Por ÁNGEL MANUEL AMARO QUINTAS (Coordinador de Universitari@s Progresistas y miembro del Centro de Estudios de la Mujer de la Universidad de Alicante).

FEMINISMO, IDENTIDAD Y GÉNERO

Uno de los movimientos sociales más importantes del Estado es el de lesbianas, gays, transexuales y bisexuales (LGTB). Las movilizaciones en el día del orgullo evidencian su fuerza; y sus encuentros estatales, las diferencias internas que lo atraviesan. Aportamos un texto sobre algunas de las tensiones que lo conforman.

Una lesbiana, mujer homosexual presentada frecuentemente como compañera de ‘la lucha gay’, es en la sociedad actual, y concretamente en el movimiento ‘gay’, casi como un ente que pasa desapercibido en este supuesto camino de ‘liberación sexual e identitaria’. Trata de dejar huella e impronta en un terreno hostil como el de la liberación homosexual, pero diversos elementos se lo ponen difícil (lesbofobia gay, han leído bien). Como un hilillo de voz temeroso que reivindica su libertad e independencia militante detrás de la estructura del movimiento LGTB, las lesbianas hartas de que otros hablen por ellas parece que día tras día se organizan y militan de manera intensa, independiente y al margen de sus compañeros originarios de lucha.

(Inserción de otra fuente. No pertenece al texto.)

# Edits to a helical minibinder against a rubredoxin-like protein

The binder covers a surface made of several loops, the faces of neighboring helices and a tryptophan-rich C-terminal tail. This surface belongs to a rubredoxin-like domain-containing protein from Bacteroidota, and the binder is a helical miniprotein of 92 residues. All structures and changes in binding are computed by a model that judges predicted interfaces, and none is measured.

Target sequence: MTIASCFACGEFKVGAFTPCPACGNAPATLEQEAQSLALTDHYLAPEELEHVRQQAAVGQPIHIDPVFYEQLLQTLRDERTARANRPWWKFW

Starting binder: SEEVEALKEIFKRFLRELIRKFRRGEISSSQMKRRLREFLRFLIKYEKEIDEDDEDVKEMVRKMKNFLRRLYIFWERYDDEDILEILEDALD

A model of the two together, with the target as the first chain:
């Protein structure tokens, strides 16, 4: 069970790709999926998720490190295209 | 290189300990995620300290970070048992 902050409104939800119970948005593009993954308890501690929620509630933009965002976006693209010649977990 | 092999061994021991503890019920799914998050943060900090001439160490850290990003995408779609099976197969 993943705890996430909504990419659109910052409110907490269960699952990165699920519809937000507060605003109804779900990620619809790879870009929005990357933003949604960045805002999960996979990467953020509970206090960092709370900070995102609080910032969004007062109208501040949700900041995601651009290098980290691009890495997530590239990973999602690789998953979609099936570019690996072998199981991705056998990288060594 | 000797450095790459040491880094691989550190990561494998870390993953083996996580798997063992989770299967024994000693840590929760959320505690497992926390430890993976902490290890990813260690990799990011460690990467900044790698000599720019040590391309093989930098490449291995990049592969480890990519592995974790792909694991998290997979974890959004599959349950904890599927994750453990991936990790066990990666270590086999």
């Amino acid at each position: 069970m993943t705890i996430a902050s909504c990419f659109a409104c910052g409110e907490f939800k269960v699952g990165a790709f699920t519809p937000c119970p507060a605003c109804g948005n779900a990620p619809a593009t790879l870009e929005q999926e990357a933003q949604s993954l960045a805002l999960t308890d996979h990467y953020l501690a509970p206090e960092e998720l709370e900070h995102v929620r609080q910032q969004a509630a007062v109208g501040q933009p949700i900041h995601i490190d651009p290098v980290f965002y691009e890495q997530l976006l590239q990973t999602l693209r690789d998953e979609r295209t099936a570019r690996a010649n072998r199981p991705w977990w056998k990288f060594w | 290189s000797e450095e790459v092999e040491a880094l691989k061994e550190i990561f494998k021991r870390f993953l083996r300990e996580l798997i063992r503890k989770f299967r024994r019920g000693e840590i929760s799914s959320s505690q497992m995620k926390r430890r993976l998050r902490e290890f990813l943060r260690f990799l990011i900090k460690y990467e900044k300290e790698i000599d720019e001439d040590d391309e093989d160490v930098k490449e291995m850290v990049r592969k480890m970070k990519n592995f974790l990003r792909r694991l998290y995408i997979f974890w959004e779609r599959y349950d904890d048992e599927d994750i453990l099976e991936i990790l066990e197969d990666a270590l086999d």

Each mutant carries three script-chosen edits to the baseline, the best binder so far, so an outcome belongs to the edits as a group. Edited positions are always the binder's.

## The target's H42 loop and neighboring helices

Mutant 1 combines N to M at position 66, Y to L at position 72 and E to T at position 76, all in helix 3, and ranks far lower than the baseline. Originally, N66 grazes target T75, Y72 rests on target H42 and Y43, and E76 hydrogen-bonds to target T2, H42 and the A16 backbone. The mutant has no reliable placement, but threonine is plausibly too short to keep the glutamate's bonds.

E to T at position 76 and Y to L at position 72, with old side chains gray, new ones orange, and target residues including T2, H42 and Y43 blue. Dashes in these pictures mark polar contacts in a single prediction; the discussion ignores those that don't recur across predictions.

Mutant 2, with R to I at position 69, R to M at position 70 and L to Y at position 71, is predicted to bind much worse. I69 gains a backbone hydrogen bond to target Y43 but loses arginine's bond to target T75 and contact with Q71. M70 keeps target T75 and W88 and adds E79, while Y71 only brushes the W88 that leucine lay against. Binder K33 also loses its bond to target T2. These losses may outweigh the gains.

Para vertebrar un discurso lésbico independiente, visible y con lenguaje propio, deberemos en primer lugar asegurarnos de que percibimos en la lesbiana una mujer lesbiana, y no simplemente una lesbiana. Porque no hay derechos de las lesbianas si no existen y se garantizan previamente los derechos de todas las mujeres. La lucha de las lesbianas debería estar inserta en la praxis feminista (deseable) de una manera clara y rotunda. La homofobia en sus vertientes masculina y femenina no es en absoluto parecida. La lesbofobia, homofobia ejercida contra las mujeres lesbianas, es claramente distinta a la homofobia, ejercida contra los varones gays. La discriminación de las lesbianas es doble, por mujer y por lesbiana, siendo el componente ‘mujer’ decisivo en este tipo de homofobia. Son les-ionadas.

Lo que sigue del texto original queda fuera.